Quadratic Equations

Definition

A quadratic equation is a second-degree polynomial equation of the form:
ax² + bx + c = 0
where:

• a, b, c are constants,
• a ≠ 0 (if a = 0, it becomes a linear equation),
• x is the variable.

Key Features of Quadratic Equations

• Degree: The highest power of the variable x is 2.
• Parabolic Graph: The graph of a quadratic equation is a parabola that either opens upward (a > 0) or downward (a < 0).
• Roots/Solutions: The values of x that satisfy the equation.

Forms of a Quadratic Equation

1. Standard Form: ax² + bx + c = 0
2. Factored Form: a(x - p)(x - q) = 0, where p and q are the roots.
3. Vertex Form: a(x - h)² + k = 0, where (h, k) is the vertex.

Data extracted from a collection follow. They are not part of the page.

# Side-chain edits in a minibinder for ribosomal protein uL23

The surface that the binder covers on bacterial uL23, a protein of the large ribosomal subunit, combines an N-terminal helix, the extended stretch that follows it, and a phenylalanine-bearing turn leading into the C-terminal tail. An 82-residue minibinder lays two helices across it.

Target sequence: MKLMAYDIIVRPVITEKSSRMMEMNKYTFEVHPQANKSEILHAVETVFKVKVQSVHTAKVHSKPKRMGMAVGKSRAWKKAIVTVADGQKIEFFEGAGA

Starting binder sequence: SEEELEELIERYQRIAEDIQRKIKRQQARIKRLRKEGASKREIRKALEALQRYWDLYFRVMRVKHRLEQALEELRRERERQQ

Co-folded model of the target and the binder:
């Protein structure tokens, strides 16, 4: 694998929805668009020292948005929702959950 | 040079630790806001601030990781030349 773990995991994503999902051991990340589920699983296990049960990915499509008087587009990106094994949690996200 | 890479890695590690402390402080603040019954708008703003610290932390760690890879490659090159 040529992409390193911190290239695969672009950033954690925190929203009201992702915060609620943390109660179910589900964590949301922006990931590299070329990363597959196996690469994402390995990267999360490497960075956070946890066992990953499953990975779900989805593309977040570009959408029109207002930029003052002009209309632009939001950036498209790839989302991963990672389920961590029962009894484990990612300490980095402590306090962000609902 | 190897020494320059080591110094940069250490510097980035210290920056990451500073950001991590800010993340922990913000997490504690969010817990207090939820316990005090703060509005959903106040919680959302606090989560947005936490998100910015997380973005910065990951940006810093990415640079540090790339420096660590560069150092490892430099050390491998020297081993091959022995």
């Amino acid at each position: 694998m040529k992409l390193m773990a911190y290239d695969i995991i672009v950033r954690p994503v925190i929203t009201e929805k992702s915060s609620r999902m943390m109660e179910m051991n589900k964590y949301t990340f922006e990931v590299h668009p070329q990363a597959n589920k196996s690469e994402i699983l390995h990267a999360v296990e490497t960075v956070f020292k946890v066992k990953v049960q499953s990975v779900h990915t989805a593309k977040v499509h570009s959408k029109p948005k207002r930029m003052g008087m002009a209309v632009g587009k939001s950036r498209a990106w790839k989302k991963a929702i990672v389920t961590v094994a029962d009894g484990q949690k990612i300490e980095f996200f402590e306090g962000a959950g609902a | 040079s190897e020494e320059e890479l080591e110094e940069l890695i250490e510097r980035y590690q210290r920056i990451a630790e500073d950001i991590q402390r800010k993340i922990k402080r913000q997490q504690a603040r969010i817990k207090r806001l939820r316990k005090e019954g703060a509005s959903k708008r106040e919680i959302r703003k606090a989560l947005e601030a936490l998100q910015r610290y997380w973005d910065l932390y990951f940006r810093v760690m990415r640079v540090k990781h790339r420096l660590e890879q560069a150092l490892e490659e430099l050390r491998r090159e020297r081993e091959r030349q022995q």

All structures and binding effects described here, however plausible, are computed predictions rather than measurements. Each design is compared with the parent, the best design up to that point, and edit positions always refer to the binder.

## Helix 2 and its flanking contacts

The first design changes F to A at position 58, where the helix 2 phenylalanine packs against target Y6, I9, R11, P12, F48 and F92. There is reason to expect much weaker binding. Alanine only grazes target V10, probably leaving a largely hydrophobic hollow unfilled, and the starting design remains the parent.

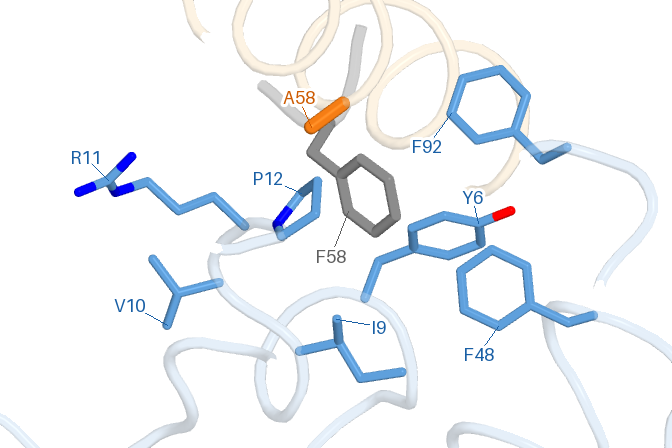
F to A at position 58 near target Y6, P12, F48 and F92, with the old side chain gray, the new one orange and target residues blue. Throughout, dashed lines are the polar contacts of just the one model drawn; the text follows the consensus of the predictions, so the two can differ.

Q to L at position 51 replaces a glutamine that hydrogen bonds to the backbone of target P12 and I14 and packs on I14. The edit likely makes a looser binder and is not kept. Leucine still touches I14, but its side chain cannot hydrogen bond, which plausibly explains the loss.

Methods of Solving Quadratic Equations

1. Factoring:
   Solve x² - 5x + 6 = 0:
   Factored form: (x - 2)(x - 3) = 0
   Roots: x = 2, x = 3.
2. Completing the Square:
   Solve x² + 4x - 5 = 0:
   Step 1: x² + 4x = 5
   Step 2: (x + 2)² = 9
   Roots: x = -2 ± 3 (i.e., x = 1, x = -5).
3. Using the Quadratic Formula:

   The quadratic formula is given by:

   x = (-b ± √(b² - 4ac)) / 2a
   Solve 2x² + 3x - 2 = 0:
   a = 2, b = 3, c = -2
x = (-3 ± √(3² - 4(2)(-2))) / (2(2)) = (-3 ± √25) / 4
   Roots: x = 1/2, x = -2.
4. Graphical Method:

   Plot the quadratic function y = ax² + bx + c on a graph. The roots are the x-coordinates where the graph intersects the x-axis.

The Discriminant

The discriminant (Δ) determines the nature of the roots and is given by: Δ = b² - 4ac

• If Δ > 0: Two distinct real roots.
• If Δ = 0: One repeated real root.
• If Δ < 0: Two complex roots.

Applications of Quadratic Equations

• Physics: Projectile motion, free-fall problems.
• Engineering: Design of parabolic structures.
• Economics: Revenue and profit maximization problems.
• Geometry: Finding areas and dimensions.

Examples and Practice Problems

• Solve 3x² - 5x + 2 = 0 using the quadratic formula.
• Determine the nature of the roots of x² + 4x + 5 = 0 using the discriminant.
• If a parabola is given by y = -2x² + 4x + 1, find its vertex and axis of symmetry.